Meditation and being aware can be done in more than one way. Most types are built around the following main parts:

  • Paying close attention
  • Controlling your own feelings
  • Compassion
  • Getting to know yourself better

 

4. Join a group of people

Find a group of people to hang out with. It gives extra help to mindful-based daily practice. It’s very helpful to find a group of people or a community with whom you have something in common. Taking care of diabetes requires a link between the mind and the body. 

There are physical signs and facts, but there are also decisions to be made and feelings to deal with. Mindfulness lets a person “become a first-person scientist of their own life”. This can help you live well with diabetes as you go through life.

 

5. Try some gentle things

A physical practice that is very hard, like some types of yoga, can help lower blood glucose levels by making people move more and making them lose weight. But gentle and sitting yoga may also help lower blood sugar, in part by making people with diabetes feel less stressed.

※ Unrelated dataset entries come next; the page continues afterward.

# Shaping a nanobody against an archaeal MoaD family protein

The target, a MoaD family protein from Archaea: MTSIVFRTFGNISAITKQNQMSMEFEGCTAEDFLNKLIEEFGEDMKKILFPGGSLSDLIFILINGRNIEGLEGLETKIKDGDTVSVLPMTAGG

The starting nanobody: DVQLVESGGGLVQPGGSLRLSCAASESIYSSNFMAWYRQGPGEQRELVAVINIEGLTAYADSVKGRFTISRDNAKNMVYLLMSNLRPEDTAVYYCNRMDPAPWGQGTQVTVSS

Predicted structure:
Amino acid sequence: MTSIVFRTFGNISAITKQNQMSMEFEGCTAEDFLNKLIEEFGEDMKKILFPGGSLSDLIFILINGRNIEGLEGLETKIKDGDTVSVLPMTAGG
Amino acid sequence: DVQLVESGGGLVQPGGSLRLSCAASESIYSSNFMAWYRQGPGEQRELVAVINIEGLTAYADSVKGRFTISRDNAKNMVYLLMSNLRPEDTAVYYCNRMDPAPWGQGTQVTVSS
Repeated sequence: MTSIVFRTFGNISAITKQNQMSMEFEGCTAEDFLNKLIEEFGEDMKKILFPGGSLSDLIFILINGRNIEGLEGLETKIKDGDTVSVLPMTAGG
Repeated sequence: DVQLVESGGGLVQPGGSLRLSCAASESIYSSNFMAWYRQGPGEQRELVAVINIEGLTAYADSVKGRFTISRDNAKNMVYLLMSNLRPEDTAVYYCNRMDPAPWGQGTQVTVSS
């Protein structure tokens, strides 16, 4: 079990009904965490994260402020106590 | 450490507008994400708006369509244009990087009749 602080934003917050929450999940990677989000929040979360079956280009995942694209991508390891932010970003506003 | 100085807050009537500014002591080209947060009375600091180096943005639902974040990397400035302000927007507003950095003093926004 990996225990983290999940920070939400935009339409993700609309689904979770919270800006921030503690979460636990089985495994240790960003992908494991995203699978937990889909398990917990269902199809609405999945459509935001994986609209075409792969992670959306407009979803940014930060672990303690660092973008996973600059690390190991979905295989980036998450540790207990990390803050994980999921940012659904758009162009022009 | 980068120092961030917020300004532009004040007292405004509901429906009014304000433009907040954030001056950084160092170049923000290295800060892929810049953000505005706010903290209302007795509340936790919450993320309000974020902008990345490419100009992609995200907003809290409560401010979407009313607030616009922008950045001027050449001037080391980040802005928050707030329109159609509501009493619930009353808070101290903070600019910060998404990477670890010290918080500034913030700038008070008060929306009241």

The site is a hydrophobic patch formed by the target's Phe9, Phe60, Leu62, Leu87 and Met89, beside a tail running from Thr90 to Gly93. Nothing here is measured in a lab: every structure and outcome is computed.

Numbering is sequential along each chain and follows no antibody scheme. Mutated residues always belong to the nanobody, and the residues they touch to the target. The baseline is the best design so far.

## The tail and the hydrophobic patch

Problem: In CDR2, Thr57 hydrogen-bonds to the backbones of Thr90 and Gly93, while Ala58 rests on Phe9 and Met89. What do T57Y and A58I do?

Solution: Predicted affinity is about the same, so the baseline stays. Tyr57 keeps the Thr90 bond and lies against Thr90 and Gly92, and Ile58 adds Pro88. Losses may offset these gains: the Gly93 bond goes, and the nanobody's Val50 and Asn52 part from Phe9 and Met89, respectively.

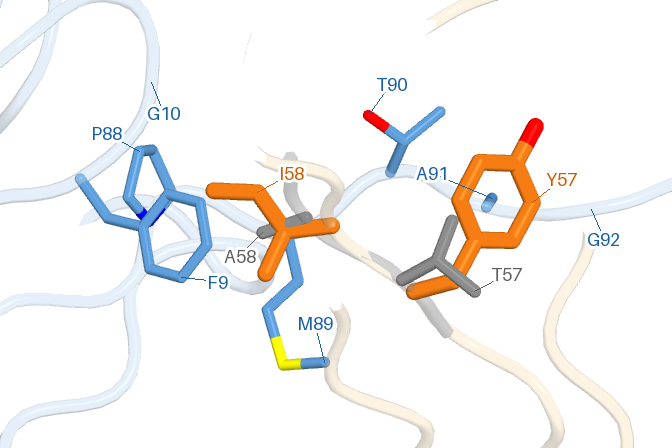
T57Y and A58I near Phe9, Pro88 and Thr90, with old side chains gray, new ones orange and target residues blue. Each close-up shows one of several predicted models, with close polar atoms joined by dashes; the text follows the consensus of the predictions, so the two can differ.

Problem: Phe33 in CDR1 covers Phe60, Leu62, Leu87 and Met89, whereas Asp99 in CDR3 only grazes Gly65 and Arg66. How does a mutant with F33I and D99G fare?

Sitting, breathing, and moving while breathing have a big effect on people with diabetes. And many of yoga’s benefits come from the fact that it is not just a physical practice, but also a practice of being aware of the mind and body. Support for yoga comes from the physical practice of pranayama (controlling your breath) and meditation.

 

6. Intuitive Eating 

Even if you have diabetes, it’s still important to watch what you eat and see how different things affect your blood sugar. But Intuitive Eating can help reduce worry and guilt about food choices by keeping track of blood glucose and making changes to eating habits in a way that doesn’t judge.

For example, instead of thinking “I can’t eat this,” an intuitive eater will think “my blood glucose doesn’t respond as well to this food” and change what they eat as required.

Takeaway

More and more study shows that mind-body practices, like yoga, can help people with type 2 diabetes lower their blood sugar levels. Even though there are some positive effects, more long-term study is still needed.

Even so, almost everyone can benefit from becoming more aware. Mind-body practices that were part of the latest study could be tried by people with type 2 diabetes to see if they help.